チャリ旅での情報源は、昭文社の「ツーリングマップル」という地図ガイド。温泉やキャンプ場の特長、道路の情報が載っていて重宝する。地図を頼りに、見知らぬ場所へ行くのは楽しいものだ。

  相棒のミホと鹿児島から熊本に向かうページを開くと“つなぎ温泉・不知火海を望む展望露天風呂”という文に目がとまった。その頃、道行くたびに花咲く桜を 見かけるようになっていた。九州に上陸した頃は、まだツボミで風に吹かれても動かないほどだった。ゆらめく花びらの動きは、冬眠からさめた“春”の到来を 感じさせてくれる存在だった。

「つなぎ温泉で九州の海を眺め、そして風呂上がりの花見だ!」と、ペダルを漕ぐ足に力が入る。

 ところが温泉に着いてみると電気もついてなく、休館であったんだ。地図を頼りにすると、時にはこんな事もある。宿泊はあきらめようとしたところ清掃のおば さんを発見。思わず、引き止めた。汗まみれのうちらをふびんに思ったのか「シャワーだけなら入れるよ」と、空っぽの湯船で汗を洗い流させてくれた。そして 近くの土産店裏に桜を発見した。

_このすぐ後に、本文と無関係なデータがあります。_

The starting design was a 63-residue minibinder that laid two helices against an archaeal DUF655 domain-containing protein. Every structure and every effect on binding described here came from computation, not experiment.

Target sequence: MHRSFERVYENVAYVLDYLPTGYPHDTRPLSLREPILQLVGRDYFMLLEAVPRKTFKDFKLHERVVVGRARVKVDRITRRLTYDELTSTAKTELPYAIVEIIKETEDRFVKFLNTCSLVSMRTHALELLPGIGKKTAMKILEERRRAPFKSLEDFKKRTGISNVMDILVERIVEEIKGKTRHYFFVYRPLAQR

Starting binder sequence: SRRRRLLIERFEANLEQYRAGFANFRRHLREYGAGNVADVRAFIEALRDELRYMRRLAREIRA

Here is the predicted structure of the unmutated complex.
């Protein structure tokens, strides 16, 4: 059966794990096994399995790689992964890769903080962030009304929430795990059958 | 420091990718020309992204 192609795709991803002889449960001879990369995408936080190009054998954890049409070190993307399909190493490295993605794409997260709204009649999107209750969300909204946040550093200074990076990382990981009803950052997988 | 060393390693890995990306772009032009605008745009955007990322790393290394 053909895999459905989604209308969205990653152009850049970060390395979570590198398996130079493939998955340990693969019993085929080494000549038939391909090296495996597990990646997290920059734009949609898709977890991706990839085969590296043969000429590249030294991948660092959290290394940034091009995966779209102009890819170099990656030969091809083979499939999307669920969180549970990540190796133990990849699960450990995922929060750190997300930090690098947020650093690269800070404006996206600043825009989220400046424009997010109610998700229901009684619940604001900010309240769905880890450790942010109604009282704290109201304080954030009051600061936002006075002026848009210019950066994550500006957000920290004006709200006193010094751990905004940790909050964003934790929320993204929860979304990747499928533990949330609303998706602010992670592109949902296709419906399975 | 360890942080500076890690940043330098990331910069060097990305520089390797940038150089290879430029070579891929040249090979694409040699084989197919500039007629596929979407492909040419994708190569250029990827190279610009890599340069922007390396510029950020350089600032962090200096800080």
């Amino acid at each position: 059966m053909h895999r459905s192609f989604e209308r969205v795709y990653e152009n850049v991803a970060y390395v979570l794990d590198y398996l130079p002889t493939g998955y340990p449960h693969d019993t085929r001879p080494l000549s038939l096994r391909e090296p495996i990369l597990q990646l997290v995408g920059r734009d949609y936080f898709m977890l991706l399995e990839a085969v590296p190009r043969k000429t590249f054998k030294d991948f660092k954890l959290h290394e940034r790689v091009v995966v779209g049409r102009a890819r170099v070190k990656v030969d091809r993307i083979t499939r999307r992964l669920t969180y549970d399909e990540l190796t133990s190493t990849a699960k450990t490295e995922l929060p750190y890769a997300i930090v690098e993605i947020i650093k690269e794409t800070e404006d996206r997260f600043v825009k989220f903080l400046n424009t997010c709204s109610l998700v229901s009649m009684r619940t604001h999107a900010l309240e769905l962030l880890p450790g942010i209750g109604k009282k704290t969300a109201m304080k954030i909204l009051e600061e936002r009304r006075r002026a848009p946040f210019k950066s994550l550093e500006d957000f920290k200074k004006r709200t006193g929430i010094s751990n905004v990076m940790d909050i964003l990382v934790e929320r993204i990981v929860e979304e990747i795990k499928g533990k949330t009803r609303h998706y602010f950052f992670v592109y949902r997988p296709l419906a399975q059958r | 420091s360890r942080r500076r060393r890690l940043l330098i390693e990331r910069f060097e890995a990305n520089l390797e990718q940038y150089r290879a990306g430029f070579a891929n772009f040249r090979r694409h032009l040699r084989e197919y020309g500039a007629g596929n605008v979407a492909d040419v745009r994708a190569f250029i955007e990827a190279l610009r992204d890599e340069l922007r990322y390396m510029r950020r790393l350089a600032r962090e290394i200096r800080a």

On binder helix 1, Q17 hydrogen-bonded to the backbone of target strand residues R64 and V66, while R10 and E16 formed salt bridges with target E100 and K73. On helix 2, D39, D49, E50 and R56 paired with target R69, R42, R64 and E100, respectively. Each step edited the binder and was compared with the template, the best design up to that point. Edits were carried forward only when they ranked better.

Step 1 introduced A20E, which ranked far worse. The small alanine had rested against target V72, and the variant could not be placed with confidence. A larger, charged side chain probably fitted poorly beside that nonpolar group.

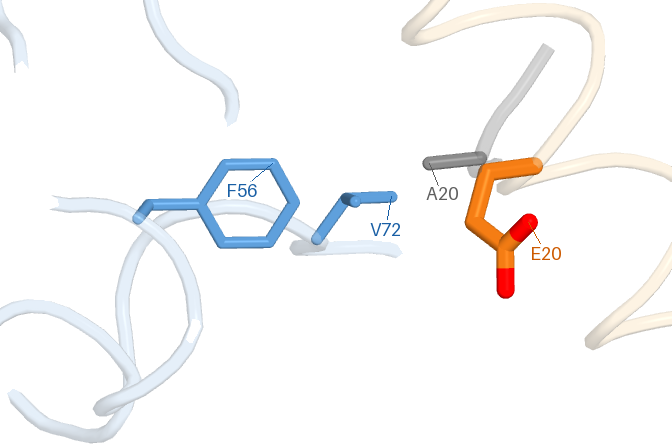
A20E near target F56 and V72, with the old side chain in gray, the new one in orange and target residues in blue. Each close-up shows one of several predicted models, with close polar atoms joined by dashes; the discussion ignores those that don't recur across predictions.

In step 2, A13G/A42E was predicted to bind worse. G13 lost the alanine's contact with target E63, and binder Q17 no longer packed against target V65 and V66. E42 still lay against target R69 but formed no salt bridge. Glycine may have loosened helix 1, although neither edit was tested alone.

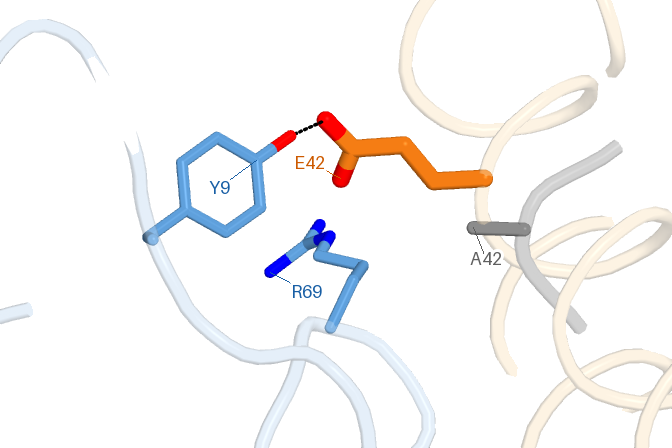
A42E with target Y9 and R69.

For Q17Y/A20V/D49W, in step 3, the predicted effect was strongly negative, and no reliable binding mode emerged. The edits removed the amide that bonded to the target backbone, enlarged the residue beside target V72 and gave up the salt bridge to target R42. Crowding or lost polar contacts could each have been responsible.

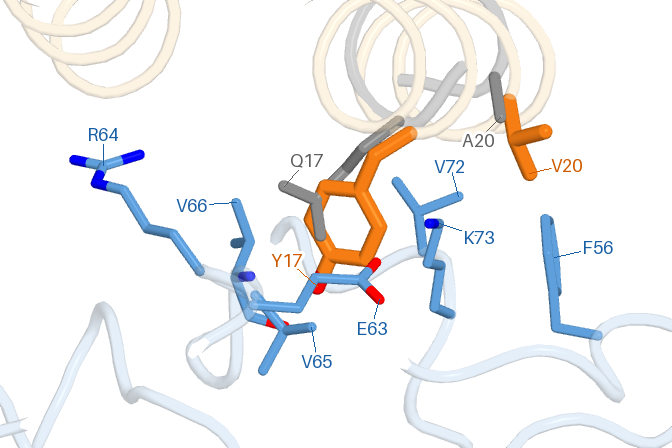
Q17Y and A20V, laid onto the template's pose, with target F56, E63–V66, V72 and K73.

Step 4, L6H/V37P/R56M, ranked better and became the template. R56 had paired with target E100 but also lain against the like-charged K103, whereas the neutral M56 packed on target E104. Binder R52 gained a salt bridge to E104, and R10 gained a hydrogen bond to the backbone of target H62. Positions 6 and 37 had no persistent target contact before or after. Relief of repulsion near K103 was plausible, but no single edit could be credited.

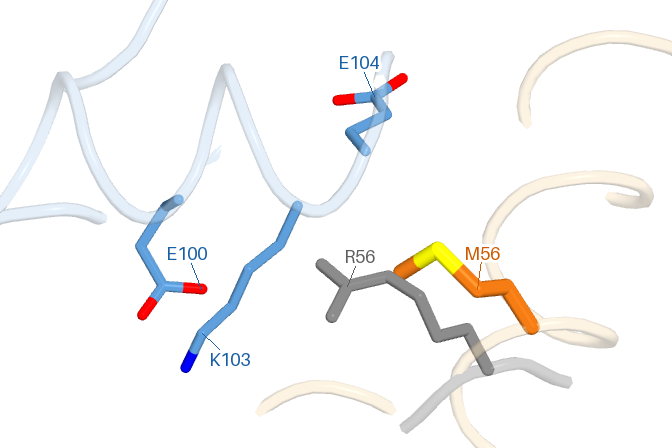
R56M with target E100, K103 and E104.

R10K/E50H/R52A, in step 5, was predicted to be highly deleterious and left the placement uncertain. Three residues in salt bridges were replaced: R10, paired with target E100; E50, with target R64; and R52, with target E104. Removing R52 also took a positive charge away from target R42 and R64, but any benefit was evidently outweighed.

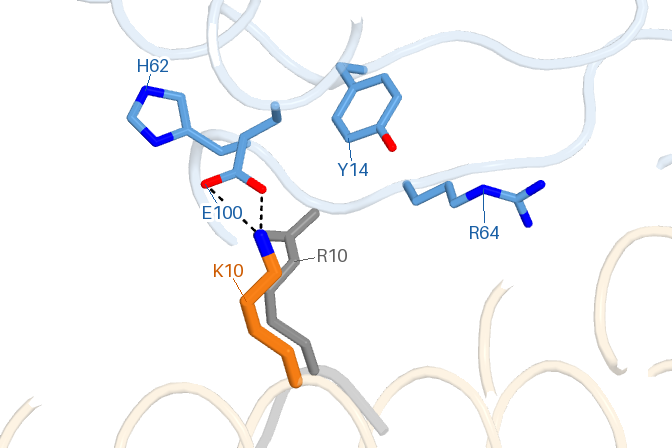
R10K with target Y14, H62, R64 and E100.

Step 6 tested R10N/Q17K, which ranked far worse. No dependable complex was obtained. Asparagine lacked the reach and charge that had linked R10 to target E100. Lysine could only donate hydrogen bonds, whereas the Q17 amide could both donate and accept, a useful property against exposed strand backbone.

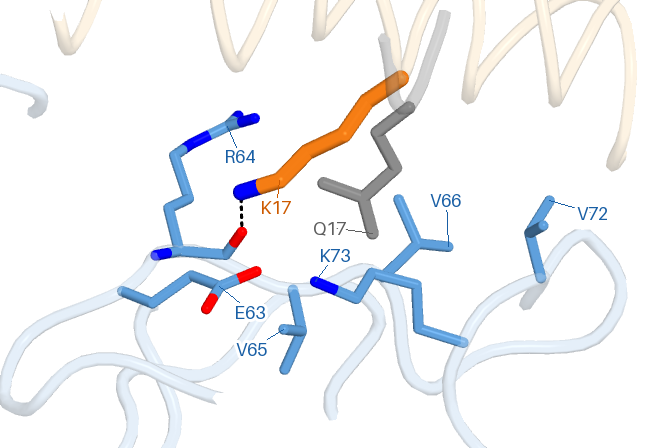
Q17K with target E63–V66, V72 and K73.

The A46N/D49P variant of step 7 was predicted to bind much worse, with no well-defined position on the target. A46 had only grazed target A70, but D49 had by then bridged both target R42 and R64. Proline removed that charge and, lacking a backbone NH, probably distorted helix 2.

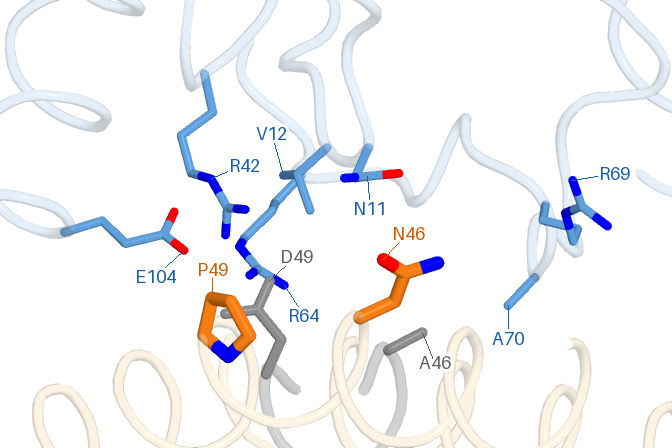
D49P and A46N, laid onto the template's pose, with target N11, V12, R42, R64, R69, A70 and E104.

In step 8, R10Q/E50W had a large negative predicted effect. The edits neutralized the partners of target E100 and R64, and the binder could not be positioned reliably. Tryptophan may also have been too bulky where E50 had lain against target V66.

芝生もあり、お花見には最適だ。店の人の好意で、桜の前にテントを張る。お花見といえば、酒だ。もう日が 沈もうとしていたが、坂道の向こうまでチャリを飛ばし、探した。そこでビールをしこたま買い込むと、酒屋のおばさんは酒屋の名前が入ったタオルをくれた。 ビールを求めて、わざわざ買いにきたのがバレたみたいで恥ずかしかったが、タオルはありがたかった。

帰る頃には日も暮れていて、桜の木の下に戻ると、驚いたことにライトアップが始まっていた。近くには優美なアーチ形の古びた石橋と河川敷の石畳があって、 そこにもオレンジのライトが照らされていた。なんだか明治時代の文学者が、ハカマ姿で橋の上を歩く姿が思い浮かび、まるで切り取ったセピア色の写真のよ う。幻想的な風景であった。

うちらだけの貸切花見は、休館日で人がいないから。温泉は入れなかったけど、色々な人が親切にしてくれた日で もあった。ほろ酔い気分でテントに入ったうちらは、テントの天井に張りついた花びらのシルエットを眺めながら「昔の人も同じ桜を見ていたんだな」と大きな 桜に包まれて夢の世界に沈んでいくのだった。